▸ EXERCISE INSTRUCTIONS
Using the data that follows, output only the lines from the line with "## Helix 5, outside the contact surface" up to and including the line with "Glu3Val + Glu8Ile with", exactly, leaving pictures aside.

Items listed in a dataset:
<<<<

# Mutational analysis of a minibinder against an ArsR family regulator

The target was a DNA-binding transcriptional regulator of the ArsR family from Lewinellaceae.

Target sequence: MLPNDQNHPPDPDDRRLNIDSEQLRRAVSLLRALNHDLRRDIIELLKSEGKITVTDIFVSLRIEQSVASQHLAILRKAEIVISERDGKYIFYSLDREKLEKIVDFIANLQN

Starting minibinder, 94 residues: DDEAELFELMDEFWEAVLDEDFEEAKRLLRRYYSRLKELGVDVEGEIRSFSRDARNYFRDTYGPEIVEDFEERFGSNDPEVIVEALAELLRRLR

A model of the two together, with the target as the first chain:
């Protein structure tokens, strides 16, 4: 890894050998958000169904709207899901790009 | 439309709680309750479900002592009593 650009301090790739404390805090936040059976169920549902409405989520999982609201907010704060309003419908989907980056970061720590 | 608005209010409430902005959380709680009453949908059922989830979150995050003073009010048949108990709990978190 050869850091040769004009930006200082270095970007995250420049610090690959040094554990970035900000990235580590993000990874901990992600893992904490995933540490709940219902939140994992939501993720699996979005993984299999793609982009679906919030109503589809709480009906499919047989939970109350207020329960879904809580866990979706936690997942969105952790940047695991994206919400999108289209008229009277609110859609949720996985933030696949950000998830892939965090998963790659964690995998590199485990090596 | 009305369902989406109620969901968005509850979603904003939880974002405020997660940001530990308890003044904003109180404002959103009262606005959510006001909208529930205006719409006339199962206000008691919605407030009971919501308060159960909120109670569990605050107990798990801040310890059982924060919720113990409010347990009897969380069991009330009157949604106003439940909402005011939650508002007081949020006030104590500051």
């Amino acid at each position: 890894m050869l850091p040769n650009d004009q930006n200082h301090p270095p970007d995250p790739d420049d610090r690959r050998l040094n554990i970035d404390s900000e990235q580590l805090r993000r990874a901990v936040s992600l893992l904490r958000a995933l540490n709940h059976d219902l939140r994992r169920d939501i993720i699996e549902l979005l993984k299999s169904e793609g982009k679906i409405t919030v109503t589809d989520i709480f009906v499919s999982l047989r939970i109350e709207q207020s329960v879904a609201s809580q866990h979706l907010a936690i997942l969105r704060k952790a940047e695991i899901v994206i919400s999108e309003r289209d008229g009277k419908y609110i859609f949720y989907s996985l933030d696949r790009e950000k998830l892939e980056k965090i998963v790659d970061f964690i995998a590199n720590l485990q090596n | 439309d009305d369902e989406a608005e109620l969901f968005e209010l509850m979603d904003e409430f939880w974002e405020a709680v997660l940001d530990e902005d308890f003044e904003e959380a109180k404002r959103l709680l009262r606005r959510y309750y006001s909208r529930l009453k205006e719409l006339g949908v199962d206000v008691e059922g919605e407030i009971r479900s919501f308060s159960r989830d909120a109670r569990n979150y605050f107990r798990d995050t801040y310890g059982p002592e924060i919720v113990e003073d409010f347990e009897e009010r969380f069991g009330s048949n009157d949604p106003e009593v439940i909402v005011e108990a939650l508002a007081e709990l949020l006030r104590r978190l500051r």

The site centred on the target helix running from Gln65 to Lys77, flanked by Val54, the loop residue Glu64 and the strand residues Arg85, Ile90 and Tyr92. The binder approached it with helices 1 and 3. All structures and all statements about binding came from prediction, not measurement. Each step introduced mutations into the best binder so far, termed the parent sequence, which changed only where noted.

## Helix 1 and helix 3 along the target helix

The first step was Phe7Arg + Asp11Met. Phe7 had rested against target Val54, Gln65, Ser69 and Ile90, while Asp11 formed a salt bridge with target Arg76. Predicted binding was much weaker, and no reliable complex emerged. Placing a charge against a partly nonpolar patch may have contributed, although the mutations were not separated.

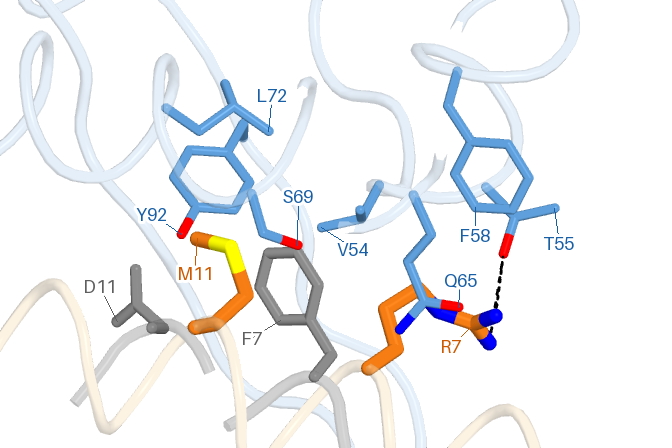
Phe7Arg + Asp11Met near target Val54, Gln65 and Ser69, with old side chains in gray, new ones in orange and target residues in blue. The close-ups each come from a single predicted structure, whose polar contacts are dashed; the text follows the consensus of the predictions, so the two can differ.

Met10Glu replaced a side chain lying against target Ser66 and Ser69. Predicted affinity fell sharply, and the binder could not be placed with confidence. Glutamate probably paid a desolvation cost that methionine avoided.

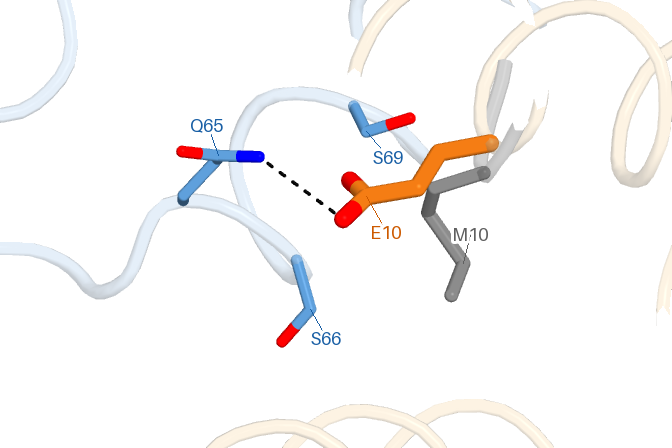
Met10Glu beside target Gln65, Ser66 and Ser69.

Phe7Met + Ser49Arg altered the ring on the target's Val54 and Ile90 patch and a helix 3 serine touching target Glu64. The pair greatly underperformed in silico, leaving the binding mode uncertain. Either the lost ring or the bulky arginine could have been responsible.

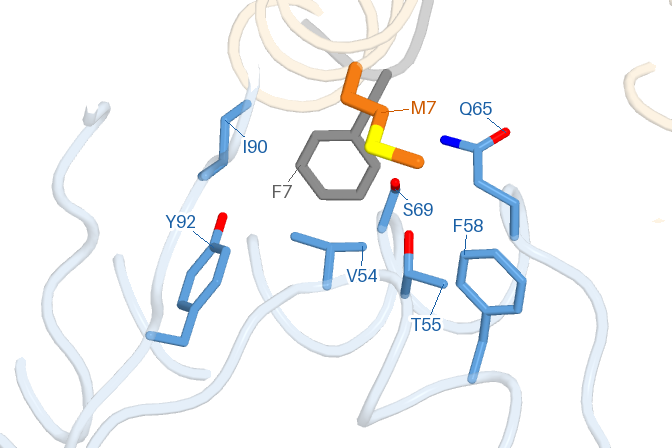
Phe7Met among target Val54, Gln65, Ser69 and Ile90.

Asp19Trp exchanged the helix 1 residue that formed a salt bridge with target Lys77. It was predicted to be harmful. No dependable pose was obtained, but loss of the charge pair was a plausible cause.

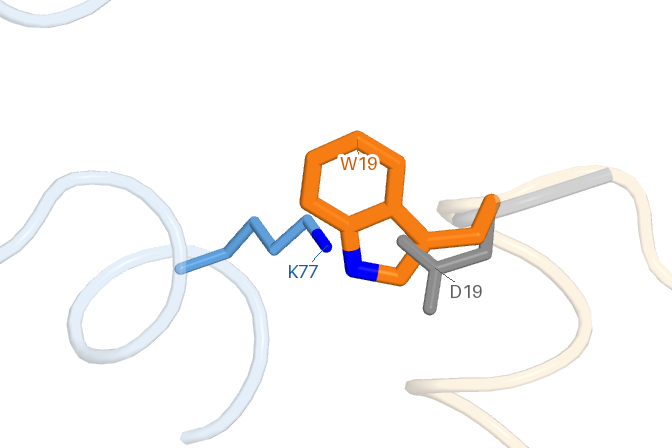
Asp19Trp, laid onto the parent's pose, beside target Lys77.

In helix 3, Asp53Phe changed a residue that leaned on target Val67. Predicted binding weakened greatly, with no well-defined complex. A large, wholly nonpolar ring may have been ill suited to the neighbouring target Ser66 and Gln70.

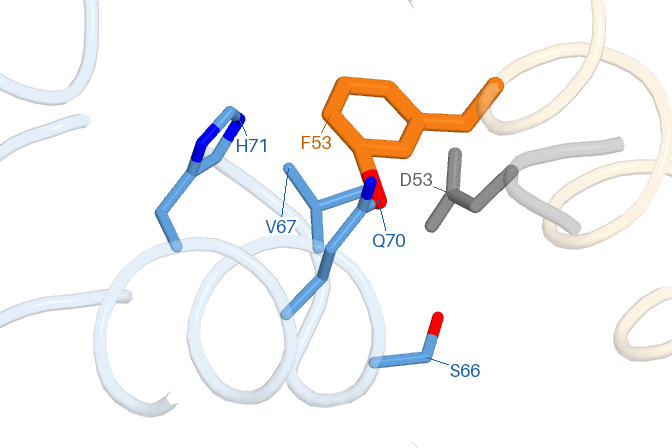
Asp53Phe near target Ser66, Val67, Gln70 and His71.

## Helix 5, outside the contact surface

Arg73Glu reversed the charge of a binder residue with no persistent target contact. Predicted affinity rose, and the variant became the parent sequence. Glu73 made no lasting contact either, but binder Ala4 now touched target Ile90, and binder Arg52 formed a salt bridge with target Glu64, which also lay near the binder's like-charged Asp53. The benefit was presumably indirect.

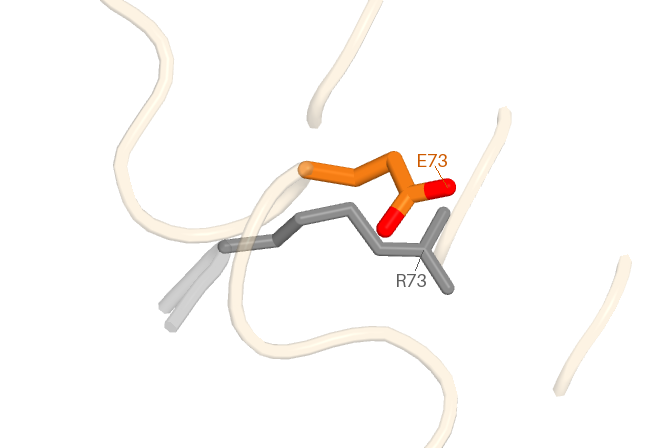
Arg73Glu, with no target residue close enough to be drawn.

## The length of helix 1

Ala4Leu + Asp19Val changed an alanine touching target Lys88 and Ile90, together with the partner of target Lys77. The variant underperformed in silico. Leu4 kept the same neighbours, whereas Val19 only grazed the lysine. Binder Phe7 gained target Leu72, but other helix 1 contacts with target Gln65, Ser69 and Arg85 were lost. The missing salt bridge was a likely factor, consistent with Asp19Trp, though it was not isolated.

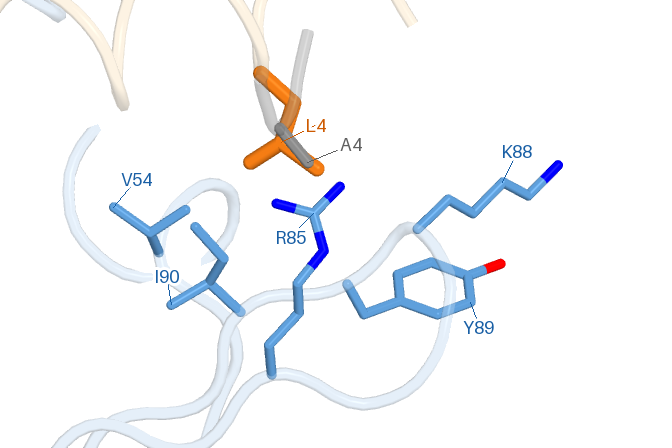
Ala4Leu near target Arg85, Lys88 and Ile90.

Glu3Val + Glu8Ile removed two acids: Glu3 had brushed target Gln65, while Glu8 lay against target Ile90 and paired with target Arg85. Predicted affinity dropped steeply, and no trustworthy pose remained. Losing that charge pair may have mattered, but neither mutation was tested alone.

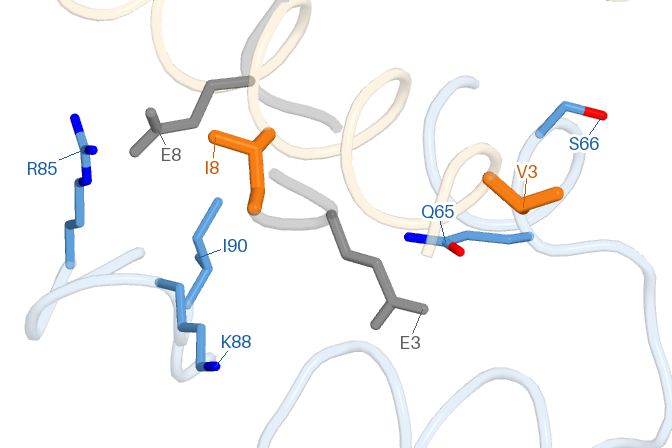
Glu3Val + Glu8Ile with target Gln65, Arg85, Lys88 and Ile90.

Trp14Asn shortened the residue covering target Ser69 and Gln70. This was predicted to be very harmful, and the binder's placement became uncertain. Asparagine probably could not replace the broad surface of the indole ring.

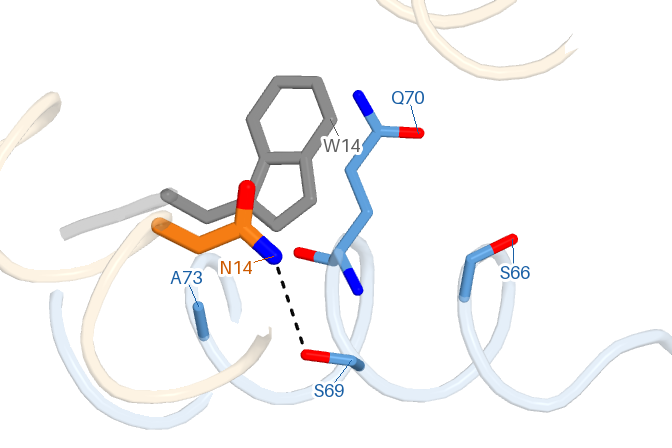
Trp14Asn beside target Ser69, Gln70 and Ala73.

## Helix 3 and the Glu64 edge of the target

>>>>

▸ ANSWER BOX
## Helix 5, outside the contact surface

Arg73Glu reversed the charge of a binder residue with no persistent target contact. Predicted affinity rose, and the variant became the parent sequence. Glu73 made no lasting contact either, but binder Ala4 now touched target Ile90, and binder Arg52 formed a salt bridge with target Glu64, which also lay near the binder's like-charged Asp53. The benefit was presumably indirect.

Arg73Glu, with no target residue close enough to be drawn.

## The length of helix 1

Ala4Leu + Asp19Val changed an alanine touching target Lys88 and Ile90, together with the partner of target Lys77. The variant underperformed in silico. Leu4 kept the same neighbours, whereas Val19 only grazed the lysine. Binder Phe7 gained target Leu72, but other helix 1 contacts with target Gln65, Ser69 and Arg85 were lost. The missing salt bridge was a likely factor, consistent with Asp19Trp, though it was not isolated.

Ala4Leu near target Arg85, Lys88 and Ile90.

Glu3Val + Glu8Ile removed two acids: Glu3 had brushed target Gln65, while Glu8 lay against target Ile90 and paired with target Arg85. Predicted affinity dropped steeply, and no trustworthy pose remained. Losing that charge pair may have mattered, but neither mutation was tested alone.

Glu3Val + Glu8Ile with target Gln65, Arg85, Lys88 and Ile90.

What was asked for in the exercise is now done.